Mein Lieber, mein sehr Lieber, ich fürchte, Sie haben recht, ich muss dieses Wort korrigieren […]. Als Sie mir, assistiert von ihrem Freund Fest, auf den faulen Zahn fühlten, taten mir alle meine Zähne weh. Meine Argumente konnten mich nicht überzeugen, und es ist gut, daß Sie die höhere Freundlichkeit hatten, nicht zu freundlich mit mir in diesem heiklen Punkte zu sein.

Trotz solcher Selbstkorrekturen hält der Brief fest:

Kurz: meine Hoffnung auf die Fähigkeit der kommunistischen Arbeiterbewegung, sich am eigenen Schopf aus dem Sumpf zu ziehen, mag so übertrieben sein wie Ihr Wohlgefallen, lieber Marcel-Reich-Ranicki, an der Bundesrepublik Deutschland.

Während Reich-Ranicki 1958 von einer Reise in die Bundesrepublik nicht nach Polen zurückkehren wollte, war Biermann 1976 nach einem Konzert in Köln schockiert über die Nachricht, dass ihm die DDR die Rückkehr untersagte. Er hielt trotz aller Enttäuschungen und bei aller Kritik an der politischen Realität im Osten Europas an den sozialistischen Ideen fest, während Reich-Ranicki sich bei allem Verständnis für deren Anziehungskraft desillusioniert von ihnen verabschiedet hatte.

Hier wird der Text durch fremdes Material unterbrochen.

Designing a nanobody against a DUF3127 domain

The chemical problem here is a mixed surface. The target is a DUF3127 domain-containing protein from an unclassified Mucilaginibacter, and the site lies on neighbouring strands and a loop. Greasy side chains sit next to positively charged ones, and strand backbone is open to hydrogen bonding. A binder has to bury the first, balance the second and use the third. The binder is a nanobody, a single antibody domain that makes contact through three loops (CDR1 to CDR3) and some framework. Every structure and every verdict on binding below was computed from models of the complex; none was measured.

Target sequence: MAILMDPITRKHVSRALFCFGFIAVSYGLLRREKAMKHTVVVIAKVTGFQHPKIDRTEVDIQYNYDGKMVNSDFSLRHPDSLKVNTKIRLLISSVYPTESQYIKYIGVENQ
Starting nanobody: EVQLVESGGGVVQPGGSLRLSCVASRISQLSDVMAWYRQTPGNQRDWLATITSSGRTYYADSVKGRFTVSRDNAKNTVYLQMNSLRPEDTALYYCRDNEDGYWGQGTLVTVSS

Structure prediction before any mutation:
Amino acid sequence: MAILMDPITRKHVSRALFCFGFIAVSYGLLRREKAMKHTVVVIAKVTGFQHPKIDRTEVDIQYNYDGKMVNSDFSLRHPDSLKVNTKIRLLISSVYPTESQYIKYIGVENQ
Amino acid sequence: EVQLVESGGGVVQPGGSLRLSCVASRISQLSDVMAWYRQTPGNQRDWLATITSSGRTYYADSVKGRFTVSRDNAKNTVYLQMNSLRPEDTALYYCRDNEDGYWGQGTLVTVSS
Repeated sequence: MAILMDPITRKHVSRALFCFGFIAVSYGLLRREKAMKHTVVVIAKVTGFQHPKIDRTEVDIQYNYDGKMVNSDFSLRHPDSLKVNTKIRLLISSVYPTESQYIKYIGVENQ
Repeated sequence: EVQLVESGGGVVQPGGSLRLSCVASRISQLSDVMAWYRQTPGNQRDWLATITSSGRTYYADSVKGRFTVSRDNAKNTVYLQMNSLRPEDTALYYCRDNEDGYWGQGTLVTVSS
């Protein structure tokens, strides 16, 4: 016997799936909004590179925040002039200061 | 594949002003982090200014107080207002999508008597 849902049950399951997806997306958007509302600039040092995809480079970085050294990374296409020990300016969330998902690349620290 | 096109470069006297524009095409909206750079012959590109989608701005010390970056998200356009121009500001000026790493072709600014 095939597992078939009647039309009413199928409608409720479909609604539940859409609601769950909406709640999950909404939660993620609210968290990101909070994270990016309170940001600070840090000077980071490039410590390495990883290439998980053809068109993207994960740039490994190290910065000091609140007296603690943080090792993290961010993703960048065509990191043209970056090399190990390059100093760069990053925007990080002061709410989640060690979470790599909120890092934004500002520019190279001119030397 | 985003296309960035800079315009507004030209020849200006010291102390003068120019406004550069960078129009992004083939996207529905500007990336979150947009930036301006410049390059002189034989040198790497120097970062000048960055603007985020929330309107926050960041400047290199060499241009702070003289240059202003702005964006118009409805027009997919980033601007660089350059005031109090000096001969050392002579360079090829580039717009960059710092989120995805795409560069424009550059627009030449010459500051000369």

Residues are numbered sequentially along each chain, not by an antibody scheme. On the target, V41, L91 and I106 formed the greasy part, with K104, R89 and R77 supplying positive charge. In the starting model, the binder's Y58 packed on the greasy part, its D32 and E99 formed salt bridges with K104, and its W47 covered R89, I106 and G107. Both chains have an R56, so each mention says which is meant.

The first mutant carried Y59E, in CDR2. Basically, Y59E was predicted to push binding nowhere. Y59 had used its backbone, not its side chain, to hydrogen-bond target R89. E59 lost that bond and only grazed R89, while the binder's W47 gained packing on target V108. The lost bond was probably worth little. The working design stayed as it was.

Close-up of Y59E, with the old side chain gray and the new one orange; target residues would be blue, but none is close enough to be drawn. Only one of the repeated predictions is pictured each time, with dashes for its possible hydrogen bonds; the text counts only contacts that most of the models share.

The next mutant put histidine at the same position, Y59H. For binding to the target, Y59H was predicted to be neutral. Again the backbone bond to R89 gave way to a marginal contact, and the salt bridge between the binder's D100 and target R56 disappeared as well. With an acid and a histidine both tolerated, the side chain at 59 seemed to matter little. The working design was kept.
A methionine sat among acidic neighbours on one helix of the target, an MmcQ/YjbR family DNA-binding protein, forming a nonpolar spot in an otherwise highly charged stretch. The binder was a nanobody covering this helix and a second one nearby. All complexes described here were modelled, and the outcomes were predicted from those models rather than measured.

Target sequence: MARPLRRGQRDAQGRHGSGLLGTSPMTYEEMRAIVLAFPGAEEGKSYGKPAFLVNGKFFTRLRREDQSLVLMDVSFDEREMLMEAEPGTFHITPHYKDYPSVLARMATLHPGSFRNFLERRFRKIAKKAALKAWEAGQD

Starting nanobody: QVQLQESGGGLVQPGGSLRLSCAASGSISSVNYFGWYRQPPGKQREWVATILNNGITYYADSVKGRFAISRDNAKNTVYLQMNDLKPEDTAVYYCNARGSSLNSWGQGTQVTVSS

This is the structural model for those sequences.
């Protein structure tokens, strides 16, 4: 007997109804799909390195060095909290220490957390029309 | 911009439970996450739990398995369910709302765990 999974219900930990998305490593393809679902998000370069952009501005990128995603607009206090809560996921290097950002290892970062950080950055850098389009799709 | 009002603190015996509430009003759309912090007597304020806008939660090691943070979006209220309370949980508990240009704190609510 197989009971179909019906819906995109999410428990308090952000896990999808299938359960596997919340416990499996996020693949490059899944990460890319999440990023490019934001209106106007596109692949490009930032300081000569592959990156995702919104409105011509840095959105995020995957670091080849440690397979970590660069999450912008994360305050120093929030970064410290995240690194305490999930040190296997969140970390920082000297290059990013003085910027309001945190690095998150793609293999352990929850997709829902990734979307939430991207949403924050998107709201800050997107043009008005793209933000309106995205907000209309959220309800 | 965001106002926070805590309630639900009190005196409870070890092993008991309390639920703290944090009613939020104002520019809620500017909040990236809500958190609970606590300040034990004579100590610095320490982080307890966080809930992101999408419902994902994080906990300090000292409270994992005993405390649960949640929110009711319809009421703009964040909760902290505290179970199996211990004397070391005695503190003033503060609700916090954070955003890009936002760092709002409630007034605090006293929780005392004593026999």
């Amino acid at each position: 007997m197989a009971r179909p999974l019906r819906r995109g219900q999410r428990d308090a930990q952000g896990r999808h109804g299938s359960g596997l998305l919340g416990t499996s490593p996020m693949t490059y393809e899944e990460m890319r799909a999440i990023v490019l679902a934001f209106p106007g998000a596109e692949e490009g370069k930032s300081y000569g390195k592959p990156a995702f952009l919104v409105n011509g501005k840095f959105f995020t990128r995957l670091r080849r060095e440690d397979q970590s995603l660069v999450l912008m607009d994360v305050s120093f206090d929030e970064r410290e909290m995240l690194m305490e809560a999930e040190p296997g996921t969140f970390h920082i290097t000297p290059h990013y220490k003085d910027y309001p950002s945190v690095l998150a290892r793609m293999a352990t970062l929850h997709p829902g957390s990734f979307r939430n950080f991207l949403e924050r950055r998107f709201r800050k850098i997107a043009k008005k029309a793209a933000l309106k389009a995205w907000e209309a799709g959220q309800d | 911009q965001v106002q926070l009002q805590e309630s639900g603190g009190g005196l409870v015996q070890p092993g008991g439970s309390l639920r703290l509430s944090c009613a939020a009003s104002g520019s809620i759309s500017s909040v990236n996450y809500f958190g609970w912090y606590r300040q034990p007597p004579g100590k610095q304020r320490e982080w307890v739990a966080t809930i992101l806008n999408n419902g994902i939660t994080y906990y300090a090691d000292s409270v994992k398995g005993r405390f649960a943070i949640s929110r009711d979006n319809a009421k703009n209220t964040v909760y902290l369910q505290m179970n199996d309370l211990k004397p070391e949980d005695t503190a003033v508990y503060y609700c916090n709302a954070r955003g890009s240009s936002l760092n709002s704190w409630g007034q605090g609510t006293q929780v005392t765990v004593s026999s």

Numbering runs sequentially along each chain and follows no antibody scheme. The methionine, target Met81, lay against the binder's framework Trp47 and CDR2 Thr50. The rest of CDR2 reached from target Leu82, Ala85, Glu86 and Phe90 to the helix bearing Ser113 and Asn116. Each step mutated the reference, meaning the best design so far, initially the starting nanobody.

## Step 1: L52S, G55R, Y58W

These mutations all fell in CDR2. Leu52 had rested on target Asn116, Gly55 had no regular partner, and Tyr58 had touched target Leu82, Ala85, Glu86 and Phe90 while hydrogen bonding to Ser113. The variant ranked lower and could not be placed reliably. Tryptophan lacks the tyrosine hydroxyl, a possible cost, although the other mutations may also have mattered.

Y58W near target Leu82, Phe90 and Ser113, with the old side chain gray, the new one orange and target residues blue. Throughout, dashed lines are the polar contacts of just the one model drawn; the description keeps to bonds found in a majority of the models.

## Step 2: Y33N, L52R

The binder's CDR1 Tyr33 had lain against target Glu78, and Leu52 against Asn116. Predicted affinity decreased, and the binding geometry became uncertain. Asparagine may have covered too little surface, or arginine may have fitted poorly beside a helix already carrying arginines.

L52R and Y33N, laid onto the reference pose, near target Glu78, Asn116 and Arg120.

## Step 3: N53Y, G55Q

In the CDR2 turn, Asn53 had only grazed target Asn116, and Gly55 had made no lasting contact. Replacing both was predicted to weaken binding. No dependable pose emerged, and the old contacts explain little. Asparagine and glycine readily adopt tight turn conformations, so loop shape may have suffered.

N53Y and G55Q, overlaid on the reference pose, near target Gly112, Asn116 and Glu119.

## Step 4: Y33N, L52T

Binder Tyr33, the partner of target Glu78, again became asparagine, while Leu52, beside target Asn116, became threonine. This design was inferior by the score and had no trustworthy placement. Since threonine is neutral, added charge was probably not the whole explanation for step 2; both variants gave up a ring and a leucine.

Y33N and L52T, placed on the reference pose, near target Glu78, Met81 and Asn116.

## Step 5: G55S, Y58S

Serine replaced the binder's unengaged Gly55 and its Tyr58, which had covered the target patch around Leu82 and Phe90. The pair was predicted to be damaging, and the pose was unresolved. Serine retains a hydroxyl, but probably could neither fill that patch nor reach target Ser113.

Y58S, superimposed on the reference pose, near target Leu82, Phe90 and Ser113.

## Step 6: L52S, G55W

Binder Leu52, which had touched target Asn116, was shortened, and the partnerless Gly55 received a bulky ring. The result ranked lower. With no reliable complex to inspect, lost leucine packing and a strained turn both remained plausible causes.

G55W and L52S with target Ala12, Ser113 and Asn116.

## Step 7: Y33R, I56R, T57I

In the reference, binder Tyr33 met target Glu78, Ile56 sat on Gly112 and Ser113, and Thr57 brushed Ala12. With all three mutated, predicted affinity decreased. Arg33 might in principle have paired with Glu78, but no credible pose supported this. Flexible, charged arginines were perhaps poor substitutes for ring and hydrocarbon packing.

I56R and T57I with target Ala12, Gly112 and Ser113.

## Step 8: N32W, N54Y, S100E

Die Freundschaft beider blieb über derart differierende Einstellungen hinweg bestehen, auch im Literaturstreit um Christa Wolf im Jahr 1990, in dem Biermann die Schriftstellerin mitten im Prozess der deutschen Einheit sehr viel wohlwollender einschätzte als sein Freund. In seiner Autobiographie erzählt Biermann, wie ihm von Reich-Ranicki 1991 die Ehrung mit dem Büchner-Preis angekündigt wurde:

Im April 1991 rief mich Marcel Reich-Ranicki an: „Nach menschlichem Ermessen“ müsse ich den Büchner-Preis kriegen. Obwohl er nicht in der Jury sitze, habe er alles vorgearbeitet. Er habe schon einmal den Lessing-Preis für Walter Jens erwirkt, auch das, obwohl er nicht in der Jury gesessen habe. Das sei keine Kleinigkeit, und eigentlich müsse er zwanzig Prozent Provision verlangen. „Sie kriegen keinen Pfennig, aber Ihrer Frau gebe ich freiwillig dreißig Prozent“, flapste ich zurück.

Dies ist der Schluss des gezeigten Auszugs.